Which of the following statements is(are) true? a. If the number of moles of a gas is doubled, the volume will double, assuming the pressure and temperature of the gas remain constant b. If the temperature of a gas increases from \(25^{\circ} \mathrm{C}\) to \(50^{\circ} \mathrm{C},\) the volume of the gas would double, assuming that the pressure and the number of moles of gas remain constant. c. The device that measures atmospheric pressure is called a barometer. d. If the volume of a gas decreases by one half, then the pressure would double, assuming that the number of moles and the temperature of the gas remain constant.

According to Avogadro's law, equal volumes of gases at the same temperature and pressure have the same number of moles. So, if we double the number of moles of a gas while keeping pressure and temperature constant, the volume will also double. Thus, statement a is true.

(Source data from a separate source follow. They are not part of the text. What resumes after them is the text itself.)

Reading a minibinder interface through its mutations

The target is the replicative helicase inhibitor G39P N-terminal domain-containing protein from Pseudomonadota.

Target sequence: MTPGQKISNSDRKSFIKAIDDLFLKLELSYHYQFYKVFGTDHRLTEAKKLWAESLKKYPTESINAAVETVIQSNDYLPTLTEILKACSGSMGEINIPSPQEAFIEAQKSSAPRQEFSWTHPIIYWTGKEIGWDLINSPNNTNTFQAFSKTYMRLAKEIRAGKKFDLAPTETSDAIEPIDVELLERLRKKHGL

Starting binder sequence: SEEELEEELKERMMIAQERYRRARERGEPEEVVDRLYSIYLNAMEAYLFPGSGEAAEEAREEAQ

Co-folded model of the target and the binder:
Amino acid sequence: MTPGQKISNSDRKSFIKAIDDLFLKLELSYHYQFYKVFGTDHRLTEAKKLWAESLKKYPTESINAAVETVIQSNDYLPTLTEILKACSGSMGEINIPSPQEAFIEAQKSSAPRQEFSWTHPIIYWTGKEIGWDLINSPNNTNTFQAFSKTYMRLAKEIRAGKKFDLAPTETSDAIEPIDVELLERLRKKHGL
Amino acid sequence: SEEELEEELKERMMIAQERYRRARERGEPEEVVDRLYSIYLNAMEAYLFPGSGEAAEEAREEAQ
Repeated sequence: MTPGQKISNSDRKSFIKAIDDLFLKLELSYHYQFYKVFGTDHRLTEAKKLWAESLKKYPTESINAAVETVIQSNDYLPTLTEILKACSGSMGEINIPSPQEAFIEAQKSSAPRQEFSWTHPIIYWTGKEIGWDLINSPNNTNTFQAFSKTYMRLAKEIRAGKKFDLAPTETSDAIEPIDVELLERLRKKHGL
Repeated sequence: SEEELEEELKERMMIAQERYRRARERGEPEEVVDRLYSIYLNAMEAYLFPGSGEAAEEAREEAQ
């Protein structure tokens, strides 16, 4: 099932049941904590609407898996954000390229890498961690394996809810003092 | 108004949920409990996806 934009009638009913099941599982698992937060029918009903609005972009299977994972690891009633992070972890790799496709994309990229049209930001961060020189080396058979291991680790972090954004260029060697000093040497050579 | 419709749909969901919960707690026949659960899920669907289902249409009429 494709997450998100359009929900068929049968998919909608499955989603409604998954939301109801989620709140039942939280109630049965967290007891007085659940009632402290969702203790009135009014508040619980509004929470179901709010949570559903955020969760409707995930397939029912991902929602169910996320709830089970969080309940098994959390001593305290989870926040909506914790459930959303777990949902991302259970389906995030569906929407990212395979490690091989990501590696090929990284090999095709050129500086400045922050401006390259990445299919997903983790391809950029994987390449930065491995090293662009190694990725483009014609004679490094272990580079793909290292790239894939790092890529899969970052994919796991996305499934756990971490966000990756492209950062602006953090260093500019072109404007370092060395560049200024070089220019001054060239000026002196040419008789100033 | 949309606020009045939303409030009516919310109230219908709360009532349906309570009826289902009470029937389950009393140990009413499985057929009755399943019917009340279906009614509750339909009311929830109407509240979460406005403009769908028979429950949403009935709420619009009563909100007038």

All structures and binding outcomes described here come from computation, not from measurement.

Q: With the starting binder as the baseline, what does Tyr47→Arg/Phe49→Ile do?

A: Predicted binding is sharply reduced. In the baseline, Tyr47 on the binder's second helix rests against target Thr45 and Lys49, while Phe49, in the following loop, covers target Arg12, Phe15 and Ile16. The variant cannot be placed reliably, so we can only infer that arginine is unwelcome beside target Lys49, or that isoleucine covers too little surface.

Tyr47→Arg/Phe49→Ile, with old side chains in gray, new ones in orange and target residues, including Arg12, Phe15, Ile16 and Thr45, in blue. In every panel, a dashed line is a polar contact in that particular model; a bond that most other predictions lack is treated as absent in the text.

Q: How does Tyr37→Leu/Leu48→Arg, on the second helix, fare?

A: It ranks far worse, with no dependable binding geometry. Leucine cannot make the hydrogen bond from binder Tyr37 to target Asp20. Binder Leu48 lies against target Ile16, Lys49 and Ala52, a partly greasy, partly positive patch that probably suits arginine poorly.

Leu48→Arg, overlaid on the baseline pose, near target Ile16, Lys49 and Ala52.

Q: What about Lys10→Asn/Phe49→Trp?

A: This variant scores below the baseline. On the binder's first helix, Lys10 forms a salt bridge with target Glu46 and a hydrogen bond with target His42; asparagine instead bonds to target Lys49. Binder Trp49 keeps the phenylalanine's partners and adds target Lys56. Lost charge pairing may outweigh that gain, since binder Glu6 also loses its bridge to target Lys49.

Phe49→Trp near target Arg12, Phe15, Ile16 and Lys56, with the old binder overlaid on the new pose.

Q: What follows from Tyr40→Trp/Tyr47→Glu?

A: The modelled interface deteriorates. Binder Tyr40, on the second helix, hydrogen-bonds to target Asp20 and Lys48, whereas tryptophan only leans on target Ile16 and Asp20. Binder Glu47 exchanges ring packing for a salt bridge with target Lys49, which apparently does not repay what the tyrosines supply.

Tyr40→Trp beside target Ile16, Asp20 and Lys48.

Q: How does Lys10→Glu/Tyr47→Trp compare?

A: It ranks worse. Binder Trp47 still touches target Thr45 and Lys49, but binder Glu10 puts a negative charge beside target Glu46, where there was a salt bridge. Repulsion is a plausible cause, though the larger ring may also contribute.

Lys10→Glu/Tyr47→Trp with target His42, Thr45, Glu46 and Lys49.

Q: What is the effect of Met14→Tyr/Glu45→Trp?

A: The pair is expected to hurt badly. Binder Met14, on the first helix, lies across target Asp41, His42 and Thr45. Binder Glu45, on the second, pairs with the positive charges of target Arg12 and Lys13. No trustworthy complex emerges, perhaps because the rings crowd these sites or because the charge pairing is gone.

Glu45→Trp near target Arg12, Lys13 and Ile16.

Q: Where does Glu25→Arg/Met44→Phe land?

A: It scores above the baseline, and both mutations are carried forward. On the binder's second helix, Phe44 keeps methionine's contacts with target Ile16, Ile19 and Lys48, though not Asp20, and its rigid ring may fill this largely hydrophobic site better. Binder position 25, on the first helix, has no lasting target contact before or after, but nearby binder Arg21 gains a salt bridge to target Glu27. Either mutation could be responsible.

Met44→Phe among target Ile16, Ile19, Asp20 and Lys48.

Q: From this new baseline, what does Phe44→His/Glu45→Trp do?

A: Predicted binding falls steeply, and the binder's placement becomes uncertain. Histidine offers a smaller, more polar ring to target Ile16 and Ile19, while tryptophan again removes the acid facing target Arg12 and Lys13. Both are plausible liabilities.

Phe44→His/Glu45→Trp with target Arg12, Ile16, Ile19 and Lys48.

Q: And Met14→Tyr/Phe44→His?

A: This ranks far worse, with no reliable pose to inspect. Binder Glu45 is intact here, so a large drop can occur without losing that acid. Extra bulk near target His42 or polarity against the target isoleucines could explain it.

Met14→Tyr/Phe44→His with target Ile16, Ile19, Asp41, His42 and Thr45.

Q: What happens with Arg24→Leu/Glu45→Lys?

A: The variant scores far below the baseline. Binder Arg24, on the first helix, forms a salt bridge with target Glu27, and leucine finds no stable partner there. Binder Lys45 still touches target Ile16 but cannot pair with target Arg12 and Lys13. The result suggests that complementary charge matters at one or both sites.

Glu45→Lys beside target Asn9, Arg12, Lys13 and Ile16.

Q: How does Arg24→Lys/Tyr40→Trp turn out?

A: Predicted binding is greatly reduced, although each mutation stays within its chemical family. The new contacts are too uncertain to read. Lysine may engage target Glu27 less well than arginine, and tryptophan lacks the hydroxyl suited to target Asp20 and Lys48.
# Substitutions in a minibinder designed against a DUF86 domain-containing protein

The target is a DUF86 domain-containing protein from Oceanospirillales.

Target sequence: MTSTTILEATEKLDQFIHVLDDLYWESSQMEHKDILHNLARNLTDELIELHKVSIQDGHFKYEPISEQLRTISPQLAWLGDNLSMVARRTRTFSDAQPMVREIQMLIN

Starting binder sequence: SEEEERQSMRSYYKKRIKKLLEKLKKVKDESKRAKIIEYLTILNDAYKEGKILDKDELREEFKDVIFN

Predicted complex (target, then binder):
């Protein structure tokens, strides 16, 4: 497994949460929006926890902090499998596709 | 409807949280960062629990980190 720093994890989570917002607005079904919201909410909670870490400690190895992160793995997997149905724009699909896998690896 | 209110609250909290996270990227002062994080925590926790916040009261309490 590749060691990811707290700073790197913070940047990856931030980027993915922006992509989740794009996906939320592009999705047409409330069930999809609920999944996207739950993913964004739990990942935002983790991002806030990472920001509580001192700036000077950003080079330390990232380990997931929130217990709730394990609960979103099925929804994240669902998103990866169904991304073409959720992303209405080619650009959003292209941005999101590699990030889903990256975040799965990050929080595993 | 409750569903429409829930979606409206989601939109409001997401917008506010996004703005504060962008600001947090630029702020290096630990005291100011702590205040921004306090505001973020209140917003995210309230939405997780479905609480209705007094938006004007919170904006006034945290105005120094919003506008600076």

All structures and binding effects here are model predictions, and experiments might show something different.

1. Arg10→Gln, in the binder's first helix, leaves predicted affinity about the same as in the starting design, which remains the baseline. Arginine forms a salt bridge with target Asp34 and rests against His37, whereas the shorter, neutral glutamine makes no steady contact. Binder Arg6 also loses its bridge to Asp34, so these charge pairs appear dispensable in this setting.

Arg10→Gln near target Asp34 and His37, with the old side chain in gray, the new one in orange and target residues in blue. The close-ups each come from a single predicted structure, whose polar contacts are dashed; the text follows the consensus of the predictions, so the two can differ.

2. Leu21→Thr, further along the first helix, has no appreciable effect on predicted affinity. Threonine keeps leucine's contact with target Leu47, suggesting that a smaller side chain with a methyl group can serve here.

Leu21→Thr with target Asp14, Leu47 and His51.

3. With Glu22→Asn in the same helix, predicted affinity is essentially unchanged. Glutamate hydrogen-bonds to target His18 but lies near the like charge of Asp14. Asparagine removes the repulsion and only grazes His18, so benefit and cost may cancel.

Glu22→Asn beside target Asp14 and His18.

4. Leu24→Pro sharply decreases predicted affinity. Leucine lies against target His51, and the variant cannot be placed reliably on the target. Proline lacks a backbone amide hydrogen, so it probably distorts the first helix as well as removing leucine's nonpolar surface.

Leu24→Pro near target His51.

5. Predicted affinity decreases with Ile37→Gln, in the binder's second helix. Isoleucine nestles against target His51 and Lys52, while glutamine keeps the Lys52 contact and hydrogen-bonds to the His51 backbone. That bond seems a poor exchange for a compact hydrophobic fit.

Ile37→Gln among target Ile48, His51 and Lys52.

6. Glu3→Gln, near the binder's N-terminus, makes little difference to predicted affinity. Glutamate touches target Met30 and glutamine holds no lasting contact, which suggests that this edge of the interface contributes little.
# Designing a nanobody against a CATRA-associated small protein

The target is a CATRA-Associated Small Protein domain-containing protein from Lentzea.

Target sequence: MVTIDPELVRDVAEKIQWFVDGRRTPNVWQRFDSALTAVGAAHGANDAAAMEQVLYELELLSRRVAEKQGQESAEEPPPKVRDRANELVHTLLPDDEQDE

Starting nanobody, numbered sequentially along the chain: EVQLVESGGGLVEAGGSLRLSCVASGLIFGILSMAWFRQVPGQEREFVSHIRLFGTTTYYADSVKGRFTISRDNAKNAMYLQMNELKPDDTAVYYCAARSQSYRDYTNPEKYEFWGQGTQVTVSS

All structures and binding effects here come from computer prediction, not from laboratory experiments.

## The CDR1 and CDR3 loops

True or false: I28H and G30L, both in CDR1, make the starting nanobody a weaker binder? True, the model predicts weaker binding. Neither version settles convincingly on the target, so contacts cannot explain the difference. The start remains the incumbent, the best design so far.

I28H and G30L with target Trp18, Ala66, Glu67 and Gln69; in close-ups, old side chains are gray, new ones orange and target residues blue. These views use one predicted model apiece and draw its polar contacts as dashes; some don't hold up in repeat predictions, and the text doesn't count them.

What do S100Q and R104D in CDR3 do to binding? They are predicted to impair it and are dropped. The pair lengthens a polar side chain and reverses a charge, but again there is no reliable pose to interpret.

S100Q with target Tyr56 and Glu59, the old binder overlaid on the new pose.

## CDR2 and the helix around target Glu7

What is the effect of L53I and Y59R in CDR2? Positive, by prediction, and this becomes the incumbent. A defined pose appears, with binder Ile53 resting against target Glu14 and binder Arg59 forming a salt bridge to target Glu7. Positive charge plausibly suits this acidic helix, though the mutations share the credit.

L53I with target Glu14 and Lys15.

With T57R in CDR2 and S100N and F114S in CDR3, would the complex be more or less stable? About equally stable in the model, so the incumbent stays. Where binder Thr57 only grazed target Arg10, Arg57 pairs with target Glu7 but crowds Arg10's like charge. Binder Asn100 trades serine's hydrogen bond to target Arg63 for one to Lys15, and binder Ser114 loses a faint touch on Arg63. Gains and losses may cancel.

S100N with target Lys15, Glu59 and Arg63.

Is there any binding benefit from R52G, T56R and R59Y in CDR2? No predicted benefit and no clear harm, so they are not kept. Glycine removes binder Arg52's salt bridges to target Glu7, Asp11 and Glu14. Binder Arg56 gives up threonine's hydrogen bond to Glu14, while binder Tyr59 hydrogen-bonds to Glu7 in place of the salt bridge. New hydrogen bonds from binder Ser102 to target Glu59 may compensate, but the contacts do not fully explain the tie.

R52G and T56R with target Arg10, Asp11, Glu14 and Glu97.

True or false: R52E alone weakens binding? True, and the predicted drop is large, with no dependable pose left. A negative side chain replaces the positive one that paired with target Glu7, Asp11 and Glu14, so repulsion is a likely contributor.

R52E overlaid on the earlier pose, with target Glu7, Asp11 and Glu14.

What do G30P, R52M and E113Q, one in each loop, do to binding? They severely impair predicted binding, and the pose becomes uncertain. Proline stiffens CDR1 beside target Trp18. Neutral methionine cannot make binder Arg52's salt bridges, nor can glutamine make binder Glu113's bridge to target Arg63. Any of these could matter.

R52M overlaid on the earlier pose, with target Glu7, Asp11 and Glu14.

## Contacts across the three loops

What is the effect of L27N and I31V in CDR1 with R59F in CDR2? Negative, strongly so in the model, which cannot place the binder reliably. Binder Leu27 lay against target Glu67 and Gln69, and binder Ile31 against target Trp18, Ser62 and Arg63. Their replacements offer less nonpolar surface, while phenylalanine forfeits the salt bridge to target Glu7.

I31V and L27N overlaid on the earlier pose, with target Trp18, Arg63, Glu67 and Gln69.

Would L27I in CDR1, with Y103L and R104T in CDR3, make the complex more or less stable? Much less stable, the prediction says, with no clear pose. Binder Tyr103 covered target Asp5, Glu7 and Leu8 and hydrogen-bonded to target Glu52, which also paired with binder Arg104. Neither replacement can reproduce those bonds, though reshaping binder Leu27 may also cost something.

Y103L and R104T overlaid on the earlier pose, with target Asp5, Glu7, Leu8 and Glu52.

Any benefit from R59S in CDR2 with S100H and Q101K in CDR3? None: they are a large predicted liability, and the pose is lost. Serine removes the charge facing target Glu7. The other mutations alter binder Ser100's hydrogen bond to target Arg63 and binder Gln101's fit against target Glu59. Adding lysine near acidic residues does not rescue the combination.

For this statement, we will use Charles's law, which states that for a given amount of gas at constant pressure, the volume of the gas is directly proportional to its temperature. It is important to use the Kelvin scale for temperature. Convert the temperatures to Kelvin: \(25^{\circ} \mathrm{C} = 298 \mathrm{K}\) \(50^{\circ} \mathrm{C} = 323 \mathrm{K}\) To see if the volume doubles when the temperature increases from \(25^{\circ} \mathrm{C}\) to \(50^{\circ} \mathrm{C}\), calculate the ratio of the temperatures: \( \frac{323 \mathrm{K}}{298 \mathrm{K}} \approx 1.084 \) Since the ratio is not equal to 2, the volume does not double when the temperature increases from \(25^{\circ} \mathrm{C}\) to \(50^{\circ} \mathrm{C}\) with constant pressure and number of moles. So, statement b is false.

A barometer is a scientific instrument used to measure atmospheric pressure. So, statement c is true.

For this statement, we will use Boyle's law, which states that for a given amount of gas at constant temperature, the volume of the gas is inversely proportional to its pressure. Let the initial volume and pressure be V1 and P1, and the final volume and pressure be V2 and P2. As the volume decreases by half, we have: \( V2 = \frac{1}{2} V1 \) By Boyle's law, \( P1 \times V1 = P2 \times V2 \), which implies: \( P1 \times V1 = P2 \times \frac{1}{2}V1 \) Divide both sides by V1: \( P1 = \frac{1}{2} P2 \) The pressure would have to double for this equality to hold: \( P2 = 2P1 \) Thus, statement d is true. The correct answers are statements a, c, and d.